A little cemetery humor for you, courtesy of the apocryphal funeral home advertisement: “I’ll be the last one to let you down.”
That might as well be the slogan for both rivals competing for the seat of state Rep. Rusty Kidd, the Legislature’s lone independent. The Milledgeville lawmaker’s decision to drop out of the race leaves two candidates undertaking a race for the seat.
Both Democrat Floyd Griffin Jr., a former state senator and ex-mayor of Milledgeville, and Republican Rick Williams, an ex-Baldwin County commissioner, are funeral home directors.
Who will bury whom? It’s been a Republican-leaning district in off years, and Democratic in presidential ones. Our gut says the contest is a dead heat.
The Georgia Fraternal Order of Police didn’t react kindly to the news that Democrat Hillary Clinton’s stance on soliciting endorsements from police groups.
The Hill reported this week that the National Fraternal Order of Police felt snubbed when Clinton declined to ask the union for its support. That led to this Facebook post from the group’s Georgia chapter surmising that Clinton must see the union as a “hate group” like the Ku Klux Klan. We’ll let them explain:
An endorsement from large union like the National Fraternal Order of Police should be highly desirable for any political candidate, because it generally means that the candidate can count on a lot more votes. However, politicians don’t want endorsements from groups that could make them look bad by association, such as the KKK or ISIS. By saying that she doesn’t want the National Fraternal Order of Police to endorse her, Clinton is sending a strong message that she groups the FOP into the same category as hate groups.

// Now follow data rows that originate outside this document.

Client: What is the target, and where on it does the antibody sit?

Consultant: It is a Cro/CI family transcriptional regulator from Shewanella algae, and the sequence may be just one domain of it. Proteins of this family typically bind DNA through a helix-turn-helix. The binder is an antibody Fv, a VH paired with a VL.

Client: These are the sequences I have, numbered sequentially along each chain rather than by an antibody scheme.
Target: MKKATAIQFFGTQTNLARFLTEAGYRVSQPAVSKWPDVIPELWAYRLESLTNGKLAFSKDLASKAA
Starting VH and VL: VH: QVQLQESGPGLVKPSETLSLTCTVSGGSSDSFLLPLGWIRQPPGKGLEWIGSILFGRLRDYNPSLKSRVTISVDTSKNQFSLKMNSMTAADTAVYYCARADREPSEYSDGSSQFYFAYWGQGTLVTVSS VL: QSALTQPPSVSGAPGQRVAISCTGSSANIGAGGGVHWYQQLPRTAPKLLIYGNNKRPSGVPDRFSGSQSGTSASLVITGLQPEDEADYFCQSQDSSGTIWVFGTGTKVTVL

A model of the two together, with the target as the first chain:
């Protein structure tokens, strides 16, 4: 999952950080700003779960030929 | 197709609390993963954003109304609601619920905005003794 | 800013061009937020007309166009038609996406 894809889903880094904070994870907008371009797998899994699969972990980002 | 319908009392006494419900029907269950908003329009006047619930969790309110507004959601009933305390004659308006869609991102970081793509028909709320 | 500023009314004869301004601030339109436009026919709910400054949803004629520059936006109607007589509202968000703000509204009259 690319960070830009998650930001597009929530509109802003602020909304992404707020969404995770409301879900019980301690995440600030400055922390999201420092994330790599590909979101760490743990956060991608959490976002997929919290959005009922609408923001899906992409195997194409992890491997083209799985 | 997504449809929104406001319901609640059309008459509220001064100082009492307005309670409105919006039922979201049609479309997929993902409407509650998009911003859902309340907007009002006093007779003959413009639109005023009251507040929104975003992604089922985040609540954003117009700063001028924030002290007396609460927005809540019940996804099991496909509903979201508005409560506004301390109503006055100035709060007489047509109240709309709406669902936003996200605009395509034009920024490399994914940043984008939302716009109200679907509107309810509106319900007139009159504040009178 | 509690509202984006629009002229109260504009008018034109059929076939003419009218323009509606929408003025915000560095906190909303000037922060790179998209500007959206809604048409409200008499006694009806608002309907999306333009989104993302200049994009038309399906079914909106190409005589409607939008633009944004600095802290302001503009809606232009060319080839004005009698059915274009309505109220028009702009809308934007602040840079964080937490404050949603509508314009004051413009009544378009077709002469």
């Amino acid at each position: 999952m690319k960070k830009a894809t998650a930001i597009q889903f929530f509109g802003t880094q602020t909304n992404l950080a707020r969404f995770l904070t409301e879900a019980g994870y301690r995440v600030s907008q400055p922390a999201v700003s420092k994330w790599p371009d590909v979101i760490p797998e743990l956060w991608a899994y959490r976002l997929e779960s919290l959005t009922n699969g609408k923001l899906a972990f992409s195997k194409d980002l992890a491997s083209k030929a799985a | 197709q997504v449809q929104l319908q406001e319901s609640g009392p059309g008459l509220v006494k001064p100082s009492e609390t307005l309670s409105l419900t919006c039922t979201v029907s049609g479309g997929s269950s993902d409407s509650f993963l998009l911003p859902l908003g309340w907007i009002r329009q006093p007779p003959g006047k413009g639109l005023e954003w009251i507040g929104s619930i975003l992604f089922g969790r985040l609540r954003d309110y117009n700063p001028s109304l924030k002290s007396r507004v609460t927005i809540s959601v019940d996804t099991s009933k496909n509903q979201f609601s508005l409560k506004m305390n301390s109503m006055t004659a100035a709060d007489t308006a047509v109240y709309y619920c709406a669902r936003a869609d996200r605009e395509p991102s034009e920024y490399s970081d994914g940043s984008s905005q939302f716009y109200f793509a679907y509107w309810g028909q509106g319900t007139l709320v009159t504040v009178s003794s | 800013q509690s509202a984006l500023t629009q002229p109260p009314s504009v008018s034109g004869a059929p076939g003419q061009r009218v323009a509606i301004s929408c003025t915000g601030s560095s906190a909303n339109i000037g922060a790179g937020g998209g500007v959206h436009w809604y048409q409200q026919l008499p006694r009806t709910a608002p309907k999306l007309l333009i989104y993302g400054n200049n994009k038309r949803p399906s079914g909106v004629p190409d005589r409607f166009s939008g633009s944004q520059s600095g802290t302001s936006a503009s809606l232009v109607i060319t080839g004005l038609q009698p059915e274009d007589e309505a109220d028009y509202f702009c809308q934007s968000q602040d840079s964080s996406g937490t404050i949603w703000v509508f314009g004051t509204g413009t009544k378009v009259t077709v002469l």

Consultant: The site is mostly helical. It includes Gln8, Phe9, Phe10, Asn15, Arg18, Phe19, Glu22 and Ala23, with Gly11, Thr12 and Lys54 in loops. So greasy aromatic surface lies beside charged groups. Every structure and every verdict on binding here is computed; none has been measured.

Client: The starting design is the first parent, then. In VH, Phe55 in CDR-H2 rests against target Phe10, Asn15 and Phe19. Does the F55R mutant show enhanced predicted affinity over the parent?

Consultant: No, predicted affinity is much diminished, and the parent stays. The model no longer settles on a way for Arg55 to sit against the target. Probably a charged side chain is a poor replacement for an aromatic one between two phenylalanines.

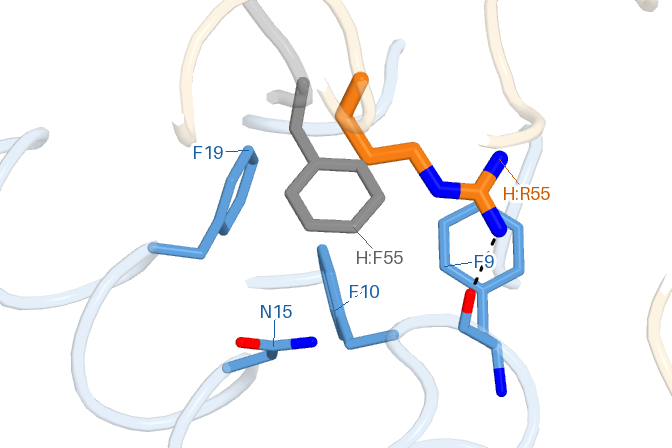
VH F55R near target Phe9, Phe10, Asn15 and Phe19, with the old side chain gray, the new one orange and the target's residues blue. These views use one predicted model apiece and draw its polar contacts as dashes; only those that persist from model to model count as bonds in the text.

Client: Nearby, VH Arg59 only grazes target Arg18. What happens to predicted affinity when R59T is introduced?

Clinton’s staff must believe that an endorsement from police officers will actually cost her more votes than an endorsement would gain. This is scary, because if an endorsement from police would make her lose votes, then it stands to reason that Democratic politicians can expect to gain voters by attacking law enforcement. While politically motivated attacks on law enforcement have already become popular, Clinton’s stance indicates that things may get a whole lot worse.